The pomegranate tree, making a comeback from losing all but the one fruit–to the 113F heat wave last month, the wind storm, or the critters, I’m not sure.

Nine buds. Two flowers. And the one big green fruit forging ahead, showing them how it’s done.

The neighbor’s pomegranate tree has fruit ripening every winter, so I know we’re good however long these take.



Got that one right
Sunday July 14th 2019, 10:54 pm
Filed under: Friends,Knitting a Gift,Life

I’d been thinking…but I hadn’t quite convinced myself that that was the right choice for her and she wasn’t there anyway, so, never mind.

Church was over and the navy cowl was still in my purse as people were standing around chatting, the crowd gradually fading.

I still don’t know a lot of the new people but at least their faces and personalities have started to become familiar.

Then I saw the woman I’d given the most recent cowl to and she was talking to one of her friends from back before the ward boundary changes; I walked up to them saying, I was looking for someone wearing blue!

The first one laughed, the second had no idea, the first started to tell her what she was about to be in for (man, she caught on to me fast!), and then there was the “are you allergic to wool?” out of me.

Handknit wool and silk. In a perfect match to her outfit.

She went home thrilled.

I need to start the next one, because that was just way too much fun to miss out on next week.



27 months
Saturday July 13th 2019, 10:49 pm
Filed under: Family,Life

FaceTime.

Again!

We sang ABCDEFG again.

A delighted, Again! (I noted that he no longer sternly pouts No No No at the inclusion of TUV.)

He was loving this. Again!

Umpteen more rounds.

Then Wheels On The Bus. Shaun the plush Sheep went round and round, up and down, and moved on back.

Again! He giggled at how fast Shaun wiggled his ears at the up and then plunged out of sight from the camera so fast on the down.

Again!

As many rounds as you want, honey, for as long as you want during this brief time in your life in which you do. That’s what grandparents are for.



It’ll wrap around someone just a bit smaller
Friday July 12th 2019, 10:47 pm
Filed under: Family,Knit

Every knitter needs a UFO stash.

No, seriously.

So: about three, four years ago? While visiting with a cousin of mine, she clearly had something on her mind but couldn’t quite say it. She almost–but no.

We were about to leave for the airport. She knew this was her last chance and she could only ask such a thing in person, if even then, where she could see my reaction and back off fast and apologize.

I could see those wheels turning and grinned. Out with it!

There was suddenly an even more tortured look in her face mixed with such fervent wishing.

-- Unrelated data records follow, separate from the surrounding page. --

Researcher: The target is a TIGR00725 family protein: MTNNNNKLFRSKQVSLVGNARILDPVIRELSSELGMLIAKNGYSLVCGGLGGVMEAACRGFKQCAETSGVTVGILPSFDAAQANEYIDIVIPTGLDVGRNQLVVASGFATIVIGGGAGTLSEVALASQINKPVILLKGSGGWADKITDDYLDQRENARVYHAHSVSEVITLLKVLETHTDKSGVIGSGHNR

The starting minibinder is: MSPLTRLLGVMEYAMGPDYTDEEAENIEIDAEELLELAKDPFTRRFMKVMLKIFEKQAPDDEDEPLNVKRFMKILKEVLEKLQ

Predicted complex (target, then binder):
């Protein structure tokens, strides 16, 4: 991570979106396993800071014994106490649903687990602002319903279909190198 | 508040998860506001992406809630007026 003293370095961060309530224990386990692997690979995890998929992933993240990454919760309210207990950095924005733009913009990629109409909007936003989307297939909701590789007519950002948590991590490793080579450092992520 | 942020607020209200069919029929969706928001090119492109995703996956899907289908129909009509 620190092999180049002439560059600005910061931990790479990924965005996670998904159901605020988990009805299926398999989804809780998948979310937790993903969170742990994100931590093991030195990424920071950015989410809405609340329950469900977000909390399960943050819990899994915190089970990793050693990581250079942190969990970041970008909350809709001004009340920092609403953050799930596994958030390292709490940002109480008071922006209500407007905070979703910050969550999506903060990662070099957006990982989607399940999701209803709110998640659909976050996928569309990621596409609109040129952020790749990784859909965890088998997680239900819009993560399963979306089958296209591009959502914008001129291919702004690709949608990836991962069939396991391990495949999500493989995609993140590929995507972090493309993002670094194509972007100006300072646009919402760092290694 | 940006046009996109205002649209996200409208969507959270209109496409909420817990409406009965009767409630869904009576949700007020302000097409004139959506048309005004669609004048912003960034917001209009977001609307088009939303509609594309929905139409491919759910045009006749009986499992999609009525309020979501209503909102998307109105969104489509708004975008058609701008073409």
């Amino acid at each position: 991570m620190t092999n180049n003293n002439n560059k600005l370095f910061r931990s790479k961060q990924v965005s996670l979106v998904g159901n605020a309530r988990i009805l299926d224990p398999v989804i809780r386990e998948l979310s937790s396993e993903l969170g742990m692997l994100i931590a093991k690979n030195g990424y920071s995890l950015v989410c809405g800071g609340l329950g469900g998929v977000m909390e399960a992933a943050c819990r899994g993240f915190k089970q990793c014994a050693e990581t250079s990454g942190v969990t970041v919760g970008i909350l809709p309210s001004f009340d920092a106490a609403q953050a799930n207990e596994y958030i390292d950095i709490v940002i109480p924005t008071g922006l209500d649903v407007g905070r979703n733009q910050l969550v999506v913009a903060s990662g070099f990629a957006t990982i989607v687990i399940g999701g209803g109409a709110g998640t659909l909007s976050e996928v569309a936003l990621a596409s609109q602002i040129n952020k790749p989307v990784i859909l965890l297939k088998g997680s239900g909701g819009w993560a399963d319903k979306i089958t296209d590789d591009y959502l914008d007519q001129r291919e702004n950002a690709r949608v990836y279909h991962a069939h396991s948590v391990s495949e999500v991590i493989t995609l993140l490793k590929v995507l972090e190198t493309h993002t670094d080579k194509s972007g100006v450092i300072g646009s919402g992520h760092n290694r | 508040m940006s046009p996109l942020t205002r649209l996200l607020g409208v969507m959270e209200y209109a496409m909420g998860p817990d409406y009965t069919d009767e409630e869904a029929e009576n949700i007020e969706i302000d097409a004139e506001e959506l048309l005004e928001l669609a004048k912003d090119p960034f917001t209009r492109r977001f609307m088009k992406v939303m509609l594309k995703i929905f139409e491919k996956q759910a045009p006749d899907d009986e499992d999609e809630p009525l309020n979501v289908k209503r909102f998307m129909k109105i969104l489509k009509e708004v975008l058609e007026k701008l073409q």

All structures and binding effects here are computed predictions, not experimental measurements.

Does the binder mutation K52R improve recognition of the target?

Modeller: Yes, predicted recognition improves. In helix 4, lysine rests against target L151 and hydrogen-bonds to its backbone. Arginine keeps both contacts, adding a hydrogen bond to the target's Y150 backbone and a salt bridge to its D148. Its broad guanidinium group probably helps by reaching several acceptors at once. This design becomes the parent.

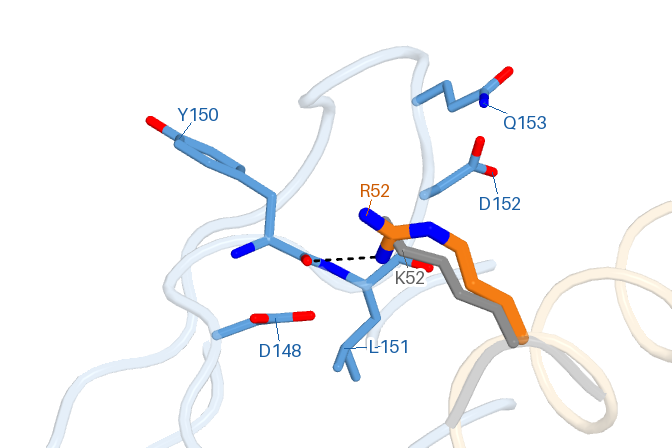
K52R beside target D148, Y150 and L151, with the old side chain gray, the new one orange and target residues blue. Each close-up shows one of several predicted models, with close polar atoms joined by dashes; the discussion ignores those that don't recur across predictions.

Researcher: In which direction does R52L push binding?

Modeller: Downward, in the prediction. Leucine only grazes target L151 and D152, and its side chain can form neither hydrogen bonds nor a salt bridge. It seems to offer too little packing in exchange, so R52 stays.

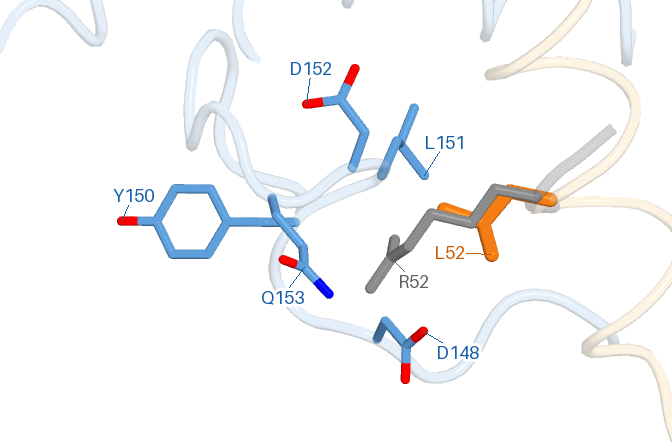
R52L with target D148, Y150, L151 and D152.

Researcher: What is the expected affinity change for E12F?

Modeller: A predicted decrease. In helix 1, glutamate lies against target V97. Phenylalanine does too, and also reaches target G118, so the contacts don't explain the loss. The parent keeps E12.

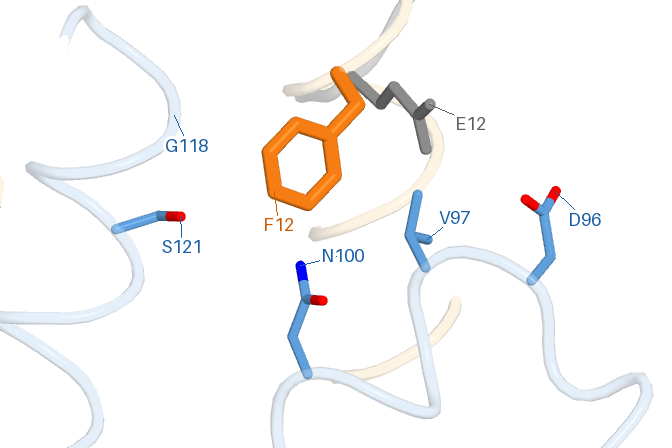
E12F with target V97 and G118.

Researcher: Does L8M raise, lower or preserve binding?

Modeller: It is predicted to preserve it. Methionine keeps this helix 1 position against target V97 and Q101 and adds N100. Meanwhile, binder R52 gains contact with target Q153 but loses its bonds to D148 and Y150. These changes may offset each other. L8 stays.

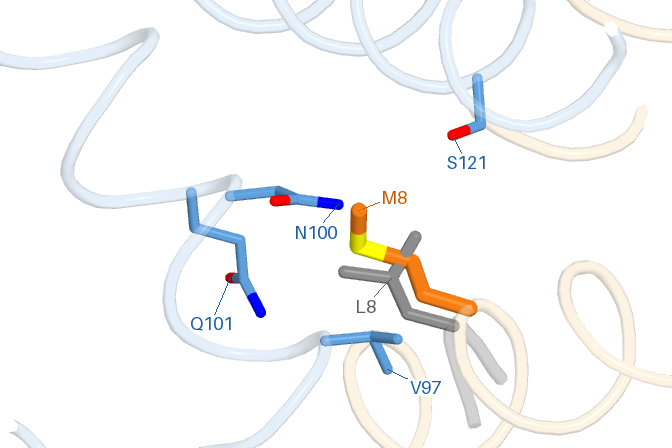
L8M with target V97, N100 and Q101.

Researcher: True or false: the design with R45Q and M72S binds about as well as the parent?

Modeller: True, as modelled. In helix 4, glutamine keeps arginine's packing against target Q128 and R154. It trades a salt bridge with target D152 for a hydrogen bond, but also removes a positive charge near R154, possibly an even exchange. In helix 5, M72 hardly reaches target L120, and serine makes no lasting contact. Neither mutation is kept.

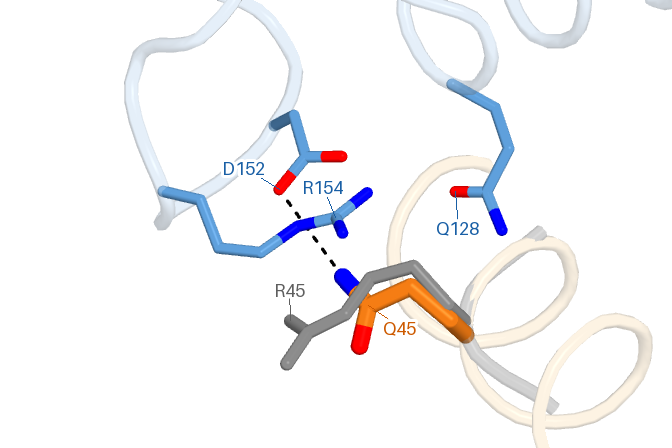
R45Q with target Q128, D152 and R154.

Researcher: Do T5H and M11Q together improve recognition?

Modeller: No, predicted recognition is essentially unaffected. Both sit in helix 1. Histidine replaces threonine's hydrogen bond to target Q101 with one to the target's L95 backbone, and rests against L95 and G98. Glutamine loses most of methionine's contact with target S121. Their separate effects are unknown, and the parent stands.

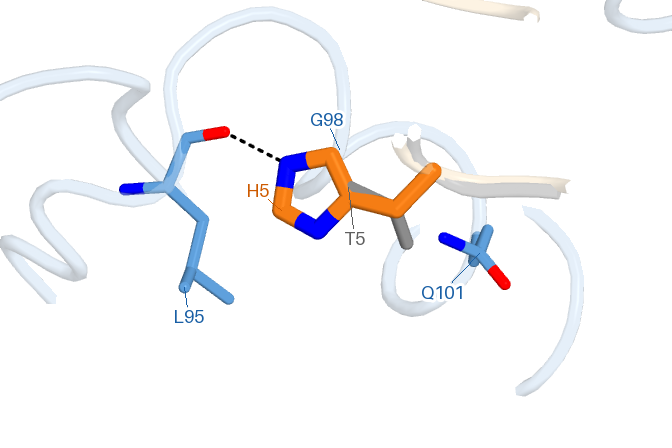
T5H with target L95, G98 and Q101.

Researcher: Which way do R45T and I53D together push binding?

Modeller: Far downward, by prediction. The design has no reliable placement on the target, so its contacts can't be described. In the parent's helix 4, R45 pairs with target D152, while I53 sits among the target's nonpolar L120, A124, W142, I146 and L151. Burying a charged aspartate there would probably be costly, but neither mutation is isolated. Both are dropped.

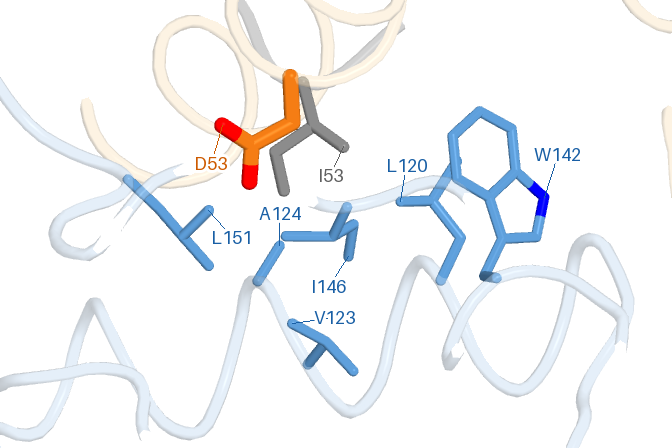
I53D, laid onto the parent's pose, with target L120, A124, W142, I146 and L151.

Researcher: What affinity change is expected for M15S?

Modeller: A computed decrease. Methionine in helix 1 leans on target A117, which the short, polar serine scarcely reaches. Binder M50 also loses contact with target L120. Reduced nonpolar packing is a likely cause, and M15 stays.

Knowing who she was and how much I adored her I added, Of course I’ll knit it, before she’d even answered.

Which is exactly what she was hoping for while knowing it was too much to ever ask so she wasn’t going to. But she was about to move to England and she didn’t have anything really against all the cold rain she anticipated there….

A scarf and a hat? Sure! Color? Purple? What kind of purple?

Oh I like all purples!

(Well, that doesn’t exactly nail it down…)

So I found some purple yarn, and it was Malabrigo, which I love, so, I bought it.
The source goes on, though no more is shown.